__Work to complete__.
Restate word for word the entries below, starting at the line with "Prediction: Strongly unfavorable;" and ending at the line with "Prediction: They don't;". Keep both end lines and omit the pictures.

(Records from a collection)
-- -- --

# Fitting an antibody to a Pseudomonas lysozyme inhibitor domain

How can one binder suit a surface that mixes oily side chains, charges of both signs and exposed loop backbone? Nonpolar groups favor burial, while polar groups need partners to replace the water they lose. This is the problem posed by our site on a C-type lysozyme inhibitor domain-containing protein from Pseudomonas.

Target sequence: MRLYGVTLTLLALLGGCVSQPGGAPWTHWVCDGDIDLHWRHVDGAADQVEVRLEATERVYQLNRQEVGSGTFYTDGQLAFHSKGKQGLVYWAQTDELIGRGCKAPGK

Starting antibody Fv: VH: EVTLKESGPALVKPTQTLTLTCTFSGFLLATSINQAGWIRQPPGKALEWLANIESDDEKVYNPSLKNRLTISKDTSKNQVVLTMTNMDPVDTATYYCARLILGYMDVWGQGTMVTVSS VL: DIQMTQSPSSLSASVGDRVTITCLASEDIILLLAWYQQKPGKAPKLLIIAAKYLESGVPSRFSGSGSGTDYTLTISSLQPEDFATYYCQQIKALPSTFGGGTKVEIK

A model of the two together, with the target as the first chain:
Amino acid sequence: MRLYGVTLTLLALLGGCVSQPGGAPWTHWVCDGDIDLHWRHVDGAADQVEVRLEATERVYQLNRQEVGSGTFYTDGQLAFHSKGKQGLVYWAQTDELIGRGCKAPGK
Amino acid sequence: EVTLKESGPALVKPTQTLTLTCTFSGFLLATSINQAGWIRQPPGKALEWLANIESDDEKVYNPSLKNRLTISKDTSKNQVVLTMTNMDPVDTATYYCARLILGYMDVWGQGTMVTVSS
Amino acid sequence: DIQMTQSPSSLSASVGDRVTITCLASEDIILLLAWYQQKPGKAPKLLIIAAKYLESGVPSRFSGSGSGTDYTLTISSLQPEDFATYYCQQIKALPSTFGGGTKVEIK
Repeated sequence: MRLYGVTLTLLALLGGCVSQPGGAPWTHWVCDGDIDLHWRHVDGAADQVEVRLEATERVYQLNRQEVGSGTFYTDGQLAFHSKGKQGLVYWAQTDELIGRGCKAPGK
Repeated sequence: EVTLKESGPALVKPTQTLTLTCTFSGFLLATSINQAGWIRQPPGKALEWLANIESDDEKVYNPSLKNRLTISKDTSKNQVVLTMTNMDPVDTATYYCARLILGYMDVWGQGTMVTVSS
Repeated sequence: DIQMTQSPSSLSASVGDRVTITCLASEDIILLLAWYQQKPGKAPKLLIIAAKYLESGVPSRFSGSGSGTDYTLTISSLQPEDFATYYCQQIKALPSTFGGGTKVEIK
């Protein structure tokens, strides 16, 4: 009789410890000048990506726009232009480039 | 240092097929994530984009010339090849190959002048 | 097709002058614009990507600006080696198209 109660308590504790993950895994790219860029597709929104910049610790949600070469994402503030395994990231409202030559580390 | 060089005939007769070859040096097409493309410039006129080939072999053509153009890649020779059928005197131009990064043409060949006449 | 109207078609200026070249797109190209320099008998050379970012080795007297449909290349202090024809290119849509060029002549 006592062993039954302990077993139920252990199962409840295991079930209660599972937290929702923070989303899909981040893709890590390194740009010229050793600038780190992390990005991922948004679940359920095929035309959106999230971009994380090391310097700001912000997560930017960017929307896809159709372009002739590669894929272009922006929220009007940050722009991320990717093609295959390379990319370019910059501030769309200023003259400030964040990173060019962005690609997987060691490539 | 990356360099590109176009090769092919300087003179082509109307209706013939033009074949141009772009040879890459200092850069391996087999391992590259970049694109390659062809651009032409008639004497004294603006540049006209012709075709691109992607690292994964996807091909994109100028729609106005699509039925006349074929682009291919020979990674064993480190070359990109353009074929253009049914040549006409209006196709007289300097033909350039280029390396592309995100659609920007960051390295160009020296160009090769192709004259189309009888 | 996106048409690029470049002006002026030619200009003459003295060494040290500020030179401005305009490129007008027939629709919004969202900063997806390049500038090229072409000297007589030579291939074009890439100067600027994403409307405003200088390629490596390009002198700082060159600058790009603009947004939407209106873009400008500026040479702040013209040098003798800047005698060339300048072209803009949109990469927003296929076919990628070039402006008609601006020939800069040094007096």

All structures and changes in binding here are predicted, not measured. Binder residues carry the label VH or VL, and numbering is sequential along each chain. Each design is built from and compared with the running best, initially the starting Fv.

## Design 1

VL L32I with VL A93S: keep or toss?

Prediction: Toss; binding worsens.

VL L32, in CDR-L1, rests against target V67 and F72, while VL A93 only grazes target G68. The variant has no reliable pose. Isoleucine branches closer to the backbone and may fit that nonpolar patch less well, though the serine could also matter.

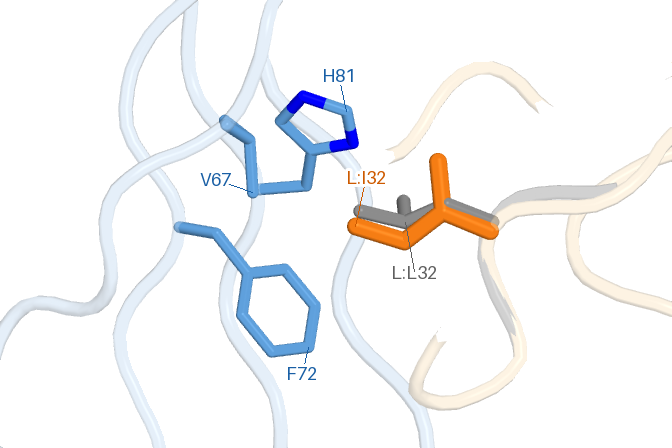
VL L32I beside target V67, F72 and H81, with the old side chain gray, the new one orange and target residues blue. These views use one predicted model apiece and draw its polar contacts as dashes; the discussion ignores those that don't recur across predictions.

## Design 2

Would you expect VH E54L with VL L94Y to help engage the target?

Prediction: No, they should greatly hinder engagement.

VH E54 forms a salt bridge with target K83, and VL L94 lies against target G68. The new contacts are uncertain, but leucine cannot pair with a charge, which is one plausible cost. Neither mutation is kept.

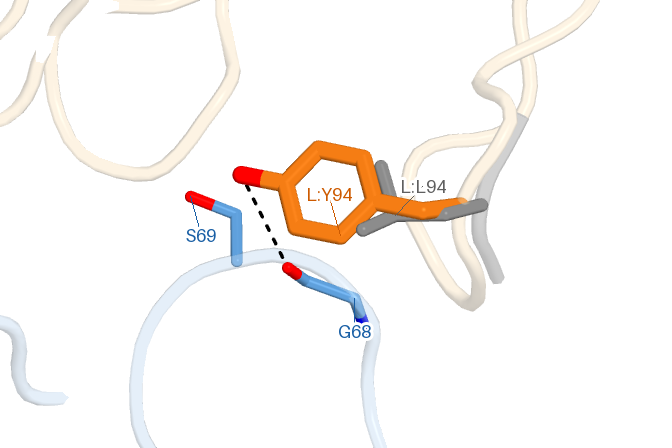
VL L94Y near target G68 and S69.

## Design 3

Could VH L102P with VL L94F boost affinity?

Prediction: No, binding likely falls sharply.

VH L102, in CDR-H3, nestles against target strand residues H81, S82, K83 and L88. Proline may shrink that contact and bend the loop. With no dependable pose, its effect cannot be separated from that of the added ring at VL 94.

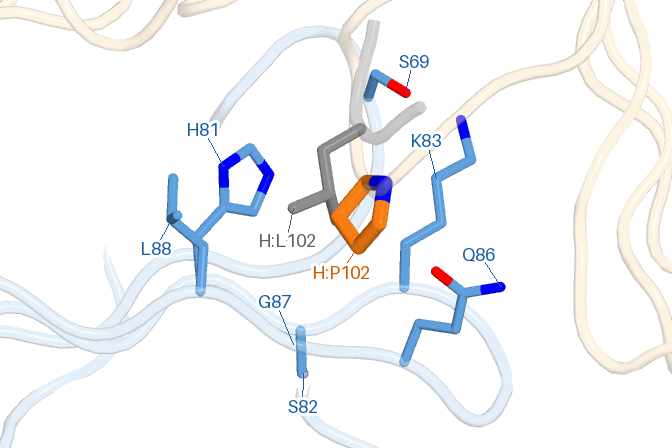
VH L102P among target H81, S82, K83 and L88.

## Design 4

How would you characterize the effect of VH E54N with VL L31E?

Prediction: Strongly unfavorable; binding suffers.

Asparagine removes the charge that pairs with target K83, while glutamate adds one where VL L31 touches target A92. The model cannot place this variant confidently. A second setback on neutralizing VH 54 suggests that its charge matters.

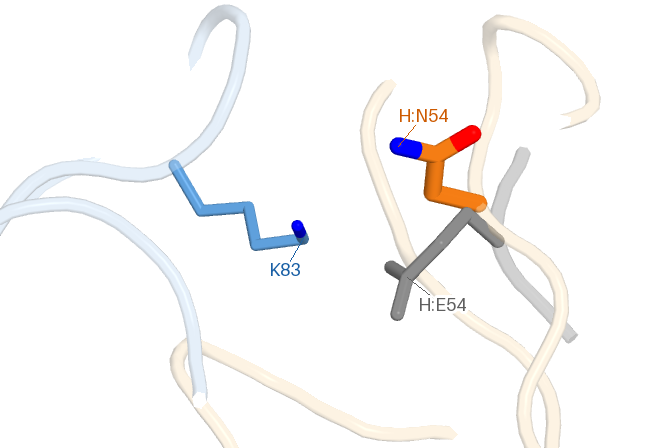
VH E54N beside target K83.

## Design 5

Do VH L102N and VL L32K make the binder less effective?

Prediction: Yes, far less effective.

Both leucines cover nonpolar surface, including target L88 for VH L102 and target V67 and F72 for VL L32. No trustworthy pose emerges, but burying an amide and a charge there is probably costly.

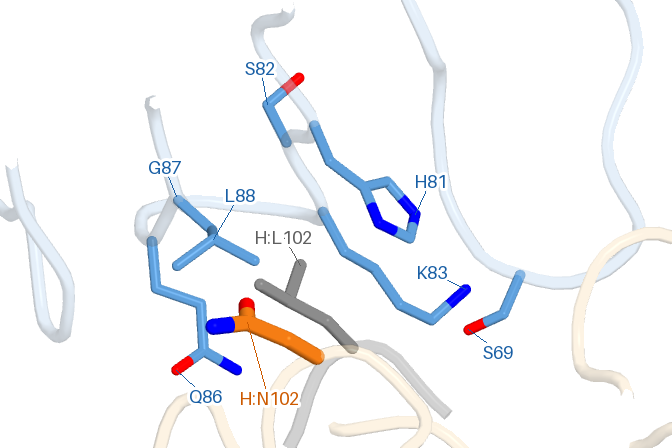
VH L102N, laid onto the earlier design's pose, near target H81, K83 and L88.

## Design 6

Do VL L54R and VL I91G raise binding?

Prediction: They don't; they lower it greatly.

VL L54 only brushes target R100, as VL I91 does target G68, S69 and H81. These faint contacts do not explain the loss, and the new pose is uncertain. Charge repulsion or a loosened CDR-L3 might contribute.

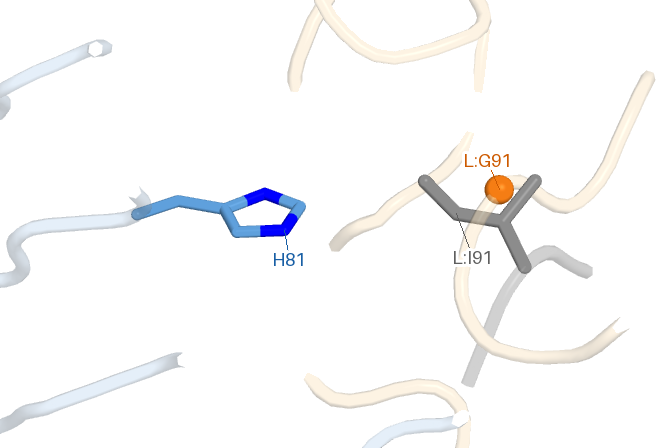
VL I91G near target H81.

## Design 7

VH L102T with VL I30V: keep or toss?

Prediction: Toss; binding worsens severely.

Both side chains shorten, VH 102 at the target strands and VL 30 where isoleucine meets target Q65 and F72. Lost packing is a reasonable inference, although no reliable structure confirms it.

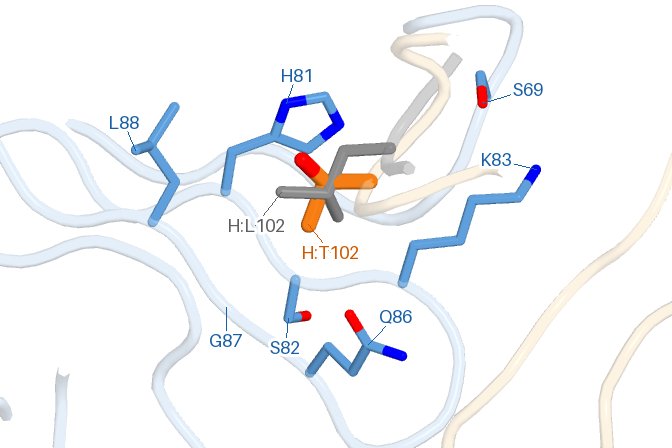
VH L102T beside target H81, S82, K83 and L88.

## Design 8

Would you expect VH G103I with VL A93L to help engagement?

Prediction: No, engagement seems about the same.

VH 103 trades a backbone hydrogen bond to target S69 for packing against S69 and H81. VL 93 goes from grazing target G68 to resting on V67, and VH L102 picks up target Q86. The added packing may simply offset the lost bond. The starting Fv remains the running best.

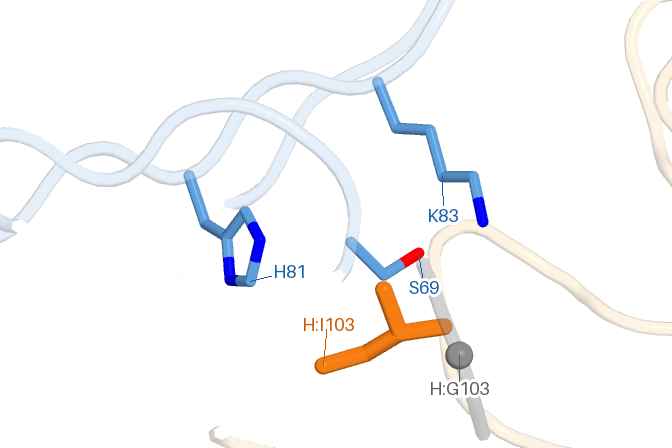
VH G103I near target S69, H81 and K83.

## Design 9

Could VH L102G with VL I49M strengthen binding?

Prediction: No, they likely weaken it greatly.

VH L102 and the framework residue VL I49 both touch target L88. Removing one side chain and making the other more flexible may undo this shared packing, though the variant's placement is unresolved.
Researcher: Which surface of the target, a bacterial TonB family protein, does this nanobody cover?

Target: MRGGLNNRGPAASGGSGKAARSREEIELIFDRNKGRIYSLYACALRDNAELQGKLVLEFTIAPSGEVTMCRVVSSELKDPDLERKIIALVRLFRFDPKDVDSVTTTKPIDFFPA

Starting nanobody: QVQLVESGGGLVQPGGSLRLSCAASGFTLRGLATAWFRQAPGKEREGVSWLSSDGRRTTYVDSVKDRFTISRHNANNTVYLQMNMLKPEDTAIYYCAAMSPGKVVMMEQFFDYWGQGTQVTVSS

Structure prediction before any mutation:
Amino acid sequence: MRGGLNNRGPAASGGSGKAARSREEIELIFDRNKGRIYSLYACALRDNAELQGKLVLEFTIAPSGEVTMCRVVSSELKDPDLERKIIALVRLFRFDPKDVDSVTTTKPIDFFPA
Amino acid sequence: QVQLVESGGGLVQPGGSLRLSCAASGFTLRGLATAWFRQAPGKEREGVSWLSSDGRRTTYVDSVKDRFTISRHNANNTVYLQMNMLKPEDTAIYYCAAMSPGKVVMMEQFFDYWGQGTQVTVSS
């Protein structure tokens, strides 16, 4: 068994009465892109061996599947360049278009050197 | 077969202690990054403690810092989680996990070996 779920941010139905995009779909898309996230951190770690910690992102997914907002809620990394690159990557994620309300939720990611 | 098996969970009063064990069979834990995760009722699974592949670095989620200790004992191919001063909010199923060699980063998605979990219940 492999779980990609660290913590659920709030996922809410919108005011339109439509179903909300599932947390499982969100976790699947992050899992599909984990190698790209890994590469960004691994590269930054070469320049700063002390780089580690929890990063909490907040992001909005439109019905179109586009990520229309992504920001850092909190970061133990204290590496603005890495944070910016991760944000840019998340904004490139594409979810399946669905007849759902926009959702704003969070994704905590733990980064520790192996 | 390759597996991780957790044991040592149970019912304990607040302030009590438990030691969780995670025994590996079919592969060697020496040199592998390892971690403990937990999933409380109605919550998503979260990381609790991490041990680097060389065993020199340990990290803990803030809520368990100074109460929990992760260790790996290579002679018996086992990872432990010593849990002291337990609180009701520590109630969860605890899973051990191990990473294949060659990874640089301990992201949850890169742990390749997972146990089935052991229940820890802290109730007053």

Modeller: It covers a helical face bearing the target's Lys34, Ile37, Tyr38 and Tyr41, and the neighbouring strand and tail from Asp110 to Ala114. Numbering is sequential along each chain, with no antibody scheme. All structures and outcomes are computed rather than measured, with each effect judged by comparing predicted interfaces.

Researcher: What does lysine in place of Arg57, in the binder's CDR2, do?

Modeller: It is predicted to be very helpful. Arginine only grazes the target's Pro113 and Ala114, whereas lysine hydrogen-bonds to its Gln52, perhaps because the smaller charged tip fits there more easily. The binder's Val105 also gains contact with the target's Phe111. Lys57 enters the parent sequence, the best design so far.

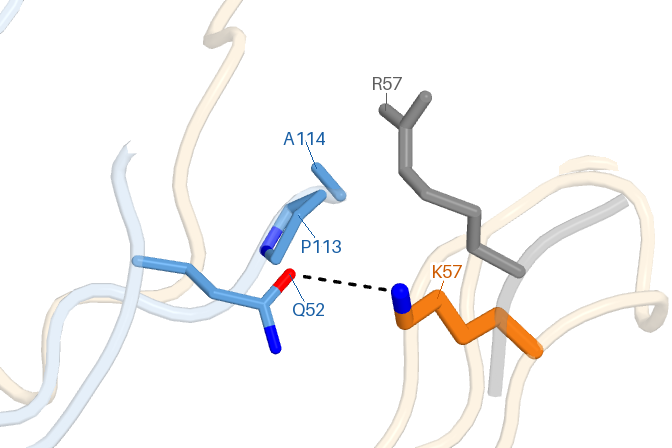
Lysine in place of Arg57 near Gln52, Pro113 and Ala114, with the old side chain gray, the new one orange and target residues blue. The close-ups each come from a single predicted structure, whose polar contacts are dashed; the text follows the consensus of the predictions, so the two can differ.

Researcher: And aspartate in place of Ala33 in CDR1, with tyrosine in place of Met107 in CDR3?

-- -- --

__Solution to this task__.
Prediction: Strongly unfavorable; binding suffers.

Asparagine removes the charge that pairs with target K83, while glutamate adds one where VL L31 touches target A92. The model cannot place this variant confidently. A second setback on neutralizing VH 54 suggests that its charge matters.

VH E54N beside target K83.

## Design 5

Do VH L102N and VL L32K make the binder less effective?

Prediction: Yes, far less effective.

Both leucines cover nonpolar surface, including target L88 for VH L102 and target V67 and F72 for VL L32. No trustworthy pose emerges, but burying an amide and a charge there is probably costly.

VH L102N, laid onto the earlier design's pose, near target H81, K83 and L88.

## Design 6

Do VL L54R and VL I91G raise binding?

Prediction: They don't; they lower it greatly.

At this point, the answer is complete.